Question

A hollow cylindrical conductor of inner radius 0.0115 m and outer radius 0.0299 m carries a uniform current of 2.31 A. What is the magnitude of the magnetic field at a radius of 0.0169 m?

a) 1.42 × 10^(-4) T
b) 2.05 × 10^(-4) T
c) 2.92 × 10^(-4) T
d) 3.71 × 10^(-4) T

Answer 1

To find the magnetic field at a radius of 0.0169 m, we can use Ampere's Law. The magnitude of the magnetic field is approximately 2.05 × 10^(-4) T.

Step-by-step explanation:

To find the magnetic field at a radius of 0.0169 m, we can use Ampere's Law. Ampere's Law states that the magnetic field around a closed loop is proportional to the current passing through the loop.

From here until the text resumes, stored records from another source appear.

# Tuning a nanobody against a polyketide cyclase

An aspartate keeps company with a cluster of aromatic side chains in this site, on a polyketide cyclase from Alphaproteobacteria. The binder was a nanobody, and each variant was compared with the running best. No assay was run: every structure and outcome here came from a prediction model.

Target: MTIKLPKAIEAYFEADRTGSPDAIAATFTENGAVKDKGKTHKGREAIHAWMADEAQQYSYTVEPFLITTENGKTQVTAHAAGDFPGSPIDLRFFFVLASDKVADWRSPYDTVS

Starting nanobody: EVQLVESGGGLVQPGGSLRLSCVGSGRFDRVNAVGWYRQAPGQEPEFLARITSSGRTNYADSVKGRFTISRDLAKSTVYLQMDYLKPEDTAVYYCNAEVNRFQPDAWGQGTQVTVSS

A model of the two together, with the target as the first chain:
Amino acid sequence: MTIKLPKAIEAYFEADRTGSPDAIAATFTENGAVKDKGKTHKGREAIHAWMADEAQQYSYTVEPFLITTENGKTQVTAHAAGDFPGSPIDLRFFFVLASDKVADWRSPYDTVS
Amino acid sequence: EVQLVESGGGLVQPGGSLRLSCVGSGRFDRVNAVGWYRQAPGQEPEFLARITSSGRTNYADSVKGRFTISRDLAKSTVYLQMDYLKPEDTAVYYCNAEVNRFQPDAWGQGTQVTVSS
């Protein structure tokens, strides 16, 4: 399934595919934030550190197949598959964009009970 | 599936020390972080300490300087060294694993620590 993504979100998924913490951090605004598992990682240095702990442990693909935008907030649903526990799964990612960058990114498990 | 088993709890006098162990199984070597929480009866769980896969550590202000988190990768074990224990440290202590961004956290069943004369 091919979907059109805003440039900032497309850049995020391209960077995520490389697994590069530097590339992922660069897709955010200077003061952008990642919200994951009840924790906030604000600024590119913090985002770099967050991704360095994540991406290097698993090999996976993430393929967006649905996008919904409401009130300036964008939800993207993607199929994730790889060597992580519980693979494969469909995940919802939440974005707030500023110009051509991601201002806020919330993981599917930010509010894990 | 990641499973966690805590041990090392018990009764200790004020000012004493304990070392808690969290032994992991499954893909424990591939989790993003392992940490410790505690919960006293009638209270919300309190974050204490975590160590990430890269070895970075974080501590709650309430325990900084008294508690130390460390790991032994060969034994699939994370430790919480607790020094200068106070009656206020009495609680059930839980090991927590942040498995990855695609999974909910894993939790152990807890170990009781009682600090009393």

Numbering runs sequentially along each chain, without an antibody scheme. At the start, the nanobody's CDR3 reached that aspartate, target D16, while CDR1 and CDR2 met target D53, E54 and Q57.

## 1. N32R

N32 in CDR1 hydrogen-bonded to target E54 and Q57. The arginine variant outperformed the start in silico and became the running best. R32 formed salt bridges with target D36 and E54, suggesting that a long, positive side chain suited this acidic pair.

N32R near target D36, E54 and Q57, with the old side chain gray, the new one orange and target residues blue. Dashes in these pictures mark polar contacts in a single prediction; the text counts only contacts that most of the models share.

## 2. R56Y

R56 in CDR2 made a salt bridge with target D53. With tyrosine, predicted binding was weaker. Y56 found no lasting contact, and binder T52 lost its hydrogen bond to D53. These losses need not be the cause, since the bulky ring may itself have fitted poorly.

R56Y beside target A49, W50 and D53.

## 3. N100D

In our case, the closed loop is a circular path with a radius of 0.0169 m. The current passing through this loop is the total current passing through the conductor, which is given as 2.31 A. Therefore, we can calculate the magnetic field using the formula: B = (μ₀ * I) / (2 * π * r), where μ₀ is the permeability of free space, I is the current, and r is the radius of the loop.

Plugging in the values, we get: B = (4π * 10^(-7) T m/A * 2.31 A) / (2 * π * 0.0169 m) = 2.0586 * 10^(-4) T.

Therefore, the magnitude of the magnetic field at a radius of 0.0169 m is approximately 2.05 × 10^(-4) T.